Jika yang diserang adalah badan (termasuk nyawa) dengan menggunakan celurit, maka masih seimbang apabila pembelaan dilakukan dengan jalan membacok juga. Tetapi misalnya seorang pencuri handphone yang sudah tidak bersenjata membawa lari handphone curiannya itu senilai dua juta rupiah, dapatkah dilakukan pembelaan dengan jalan membacok celurit badan si pencuri? Ataukah cukup dengan memukul dengan tinju dan menjatuhkannya dari motornya? Jawabnya, ASAS SUBSIDIARITAS. dan ASAS PROPORSIONALITAS atau ASAS KESEIMBANGAN (Everedigheid Beginsel). Menurut saya membacok pencuri yang tidak bersenjata sudah melampaui batas pembelaan.

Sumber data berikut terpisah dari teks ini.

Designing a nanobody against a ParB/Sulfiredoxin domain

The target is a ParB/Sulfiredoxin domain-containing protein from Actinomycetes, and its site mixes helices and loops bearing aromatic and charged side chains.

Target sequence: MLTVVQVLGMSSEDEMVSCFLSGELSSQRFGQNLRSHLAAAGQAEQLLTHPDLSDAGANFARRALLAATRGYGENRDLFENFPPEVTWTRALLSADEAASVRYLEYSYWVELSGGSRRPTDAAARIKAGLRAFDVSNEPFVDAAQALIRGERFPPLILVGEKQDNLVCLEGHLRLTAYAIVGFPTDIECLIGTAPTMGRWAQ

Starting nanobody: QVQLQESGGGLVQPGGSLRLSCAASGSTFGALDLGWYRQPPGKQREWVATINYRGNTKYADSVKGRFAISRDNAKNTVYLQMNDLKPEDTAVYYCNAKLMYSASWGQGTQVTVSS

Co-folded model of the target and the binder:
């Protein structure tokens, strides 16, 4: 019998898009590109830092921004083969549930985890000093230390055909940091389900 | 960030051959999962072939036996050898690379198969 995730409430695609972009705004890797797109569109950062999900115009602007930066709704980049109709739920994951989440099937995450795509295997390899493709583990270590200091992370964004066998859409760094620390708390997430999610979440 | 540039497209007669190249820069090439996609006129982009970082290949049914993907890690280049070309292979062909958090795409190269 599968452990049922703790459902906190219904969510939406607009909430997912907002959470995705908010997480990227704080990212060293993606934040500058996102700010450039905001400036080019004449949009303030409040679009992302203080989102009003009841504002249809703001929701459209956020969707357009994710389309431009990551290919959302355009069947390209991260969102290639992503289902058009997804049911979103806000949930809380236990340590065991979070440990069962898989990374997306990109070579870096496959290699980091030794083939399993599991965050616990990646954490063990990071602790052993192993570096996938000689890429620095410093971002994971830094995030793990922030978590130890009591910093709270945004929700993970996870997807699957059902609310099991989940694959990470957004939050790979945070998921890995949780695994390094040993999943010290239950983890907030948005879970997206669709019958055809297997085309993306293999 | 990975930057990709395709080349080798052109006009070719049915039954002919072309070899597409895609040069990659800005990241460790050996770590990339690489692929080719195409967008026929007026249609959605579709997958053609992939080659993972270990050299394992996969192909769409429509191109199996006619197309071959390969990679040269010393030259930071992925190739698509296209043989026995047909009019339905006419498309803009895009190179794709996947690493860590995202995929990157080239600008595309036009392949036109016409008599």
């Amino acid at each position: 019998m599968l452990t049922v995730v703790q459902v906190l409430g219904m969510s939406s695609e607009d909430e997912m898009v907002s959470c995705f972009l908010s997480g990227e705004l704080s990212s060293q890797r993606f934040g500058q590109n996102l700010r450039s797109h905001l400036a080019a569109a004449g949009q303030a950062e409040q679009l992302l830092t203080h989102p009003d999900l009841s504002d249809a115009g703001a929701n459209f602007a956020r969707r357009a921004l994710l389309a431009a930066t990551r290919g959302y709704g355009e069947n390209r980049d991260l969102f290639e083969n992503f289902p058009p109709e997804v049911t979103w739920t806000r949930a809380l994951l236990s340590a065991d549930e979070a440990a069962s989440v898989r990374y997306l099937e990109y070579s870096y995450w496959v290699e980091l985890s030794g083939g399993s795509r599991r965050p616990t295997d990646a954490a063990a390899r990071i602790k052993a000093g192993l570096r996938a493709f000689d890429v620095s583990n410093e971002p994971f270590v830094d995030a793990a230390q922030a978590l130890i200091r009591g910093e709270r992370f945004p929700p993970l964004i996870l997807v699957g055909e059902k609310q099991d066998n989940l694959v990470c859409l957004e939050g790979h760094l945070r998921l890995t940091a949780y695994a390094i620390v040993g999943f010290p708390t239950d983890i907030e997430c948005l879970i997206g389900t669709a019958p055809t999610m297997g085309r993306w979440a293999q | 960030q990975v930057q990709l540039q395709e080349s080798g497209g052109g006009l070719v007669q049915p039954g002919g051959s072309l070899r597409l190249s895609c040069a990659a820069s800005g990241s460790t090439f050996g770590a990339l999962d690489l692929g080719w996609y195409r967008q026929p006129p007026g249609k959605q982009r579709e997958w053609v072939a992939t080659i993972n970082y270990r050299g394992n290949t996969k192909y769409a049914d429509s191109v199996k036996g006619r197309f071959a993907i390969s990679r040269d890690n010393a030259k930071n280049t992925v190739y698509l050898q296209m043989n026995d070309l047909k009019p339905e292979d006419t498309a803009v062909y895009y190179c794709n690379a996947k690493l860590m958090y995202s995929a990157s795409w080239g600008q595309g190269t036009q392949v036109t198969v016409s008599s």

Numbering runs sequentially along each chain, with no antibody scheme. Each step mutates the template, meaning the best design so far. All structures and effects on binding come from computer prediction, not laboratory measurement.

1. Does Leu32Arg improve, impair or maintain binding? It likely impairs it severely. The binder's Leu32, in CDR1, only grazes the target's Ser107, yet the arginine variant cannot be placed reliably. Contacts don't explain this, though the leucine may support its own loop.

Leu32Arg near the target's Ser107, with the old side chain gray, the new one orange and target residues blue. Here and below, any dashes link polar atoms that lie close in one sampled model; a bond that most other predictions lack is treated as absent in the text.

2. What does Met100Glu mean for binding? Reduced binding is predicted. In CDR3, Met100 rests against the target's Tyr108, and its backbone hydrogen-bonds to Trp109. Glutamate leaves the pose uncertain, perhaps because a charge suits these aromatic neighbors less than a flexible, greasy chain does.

Lalu bagaimana jika pembelaan yang dilakukan melampaui batas? Berdasarkan Pasal 49 ayat (2) KUHP, Melampaui batas pembelaan yang sangat perlu, jika perbuatan itu secara tiba-tiba dilakukan karena adanya GONCANGAN JIWA YANG DAHSYAT saat itu juga, tidak boleh dipidana.
Syarat tambahan pembelaan yang melampaui batas (Noodweerexces) adalah di samping adanya SYARAT SERANGAN sebagaimana dalam pembelaan terpaksa, juga syarat adanya GONCANGAN JIWA YANG DAHSYAT yang merupakan AKIBAT LANGSUNG DARI SERANGAN .
Semula pembentuk undang-undang menafsirkan goncangan jiwa yang dahsyat sebagai PERASAAN TAKUT, KHAWATIR, ATAU BINGUNG (VREES, ANGST OF RADELOOSHEID), tetapi dalam perkembangannya kini AMARAH dan KEMURKAAN (TOORN EN DRIFT) sudah termasuk dalam pengertian goncangan jiwa yang dahsyat.
Dalam pembelaan terpaksa yang melampaui batas (Noodweerexces), ASAS PROPORSIONALITAS ataupun ASAS SUBSIDIARITAS menjadi longgar. Kerugian akibat pembelaan lebih besar daripada kerugian akibat serangan.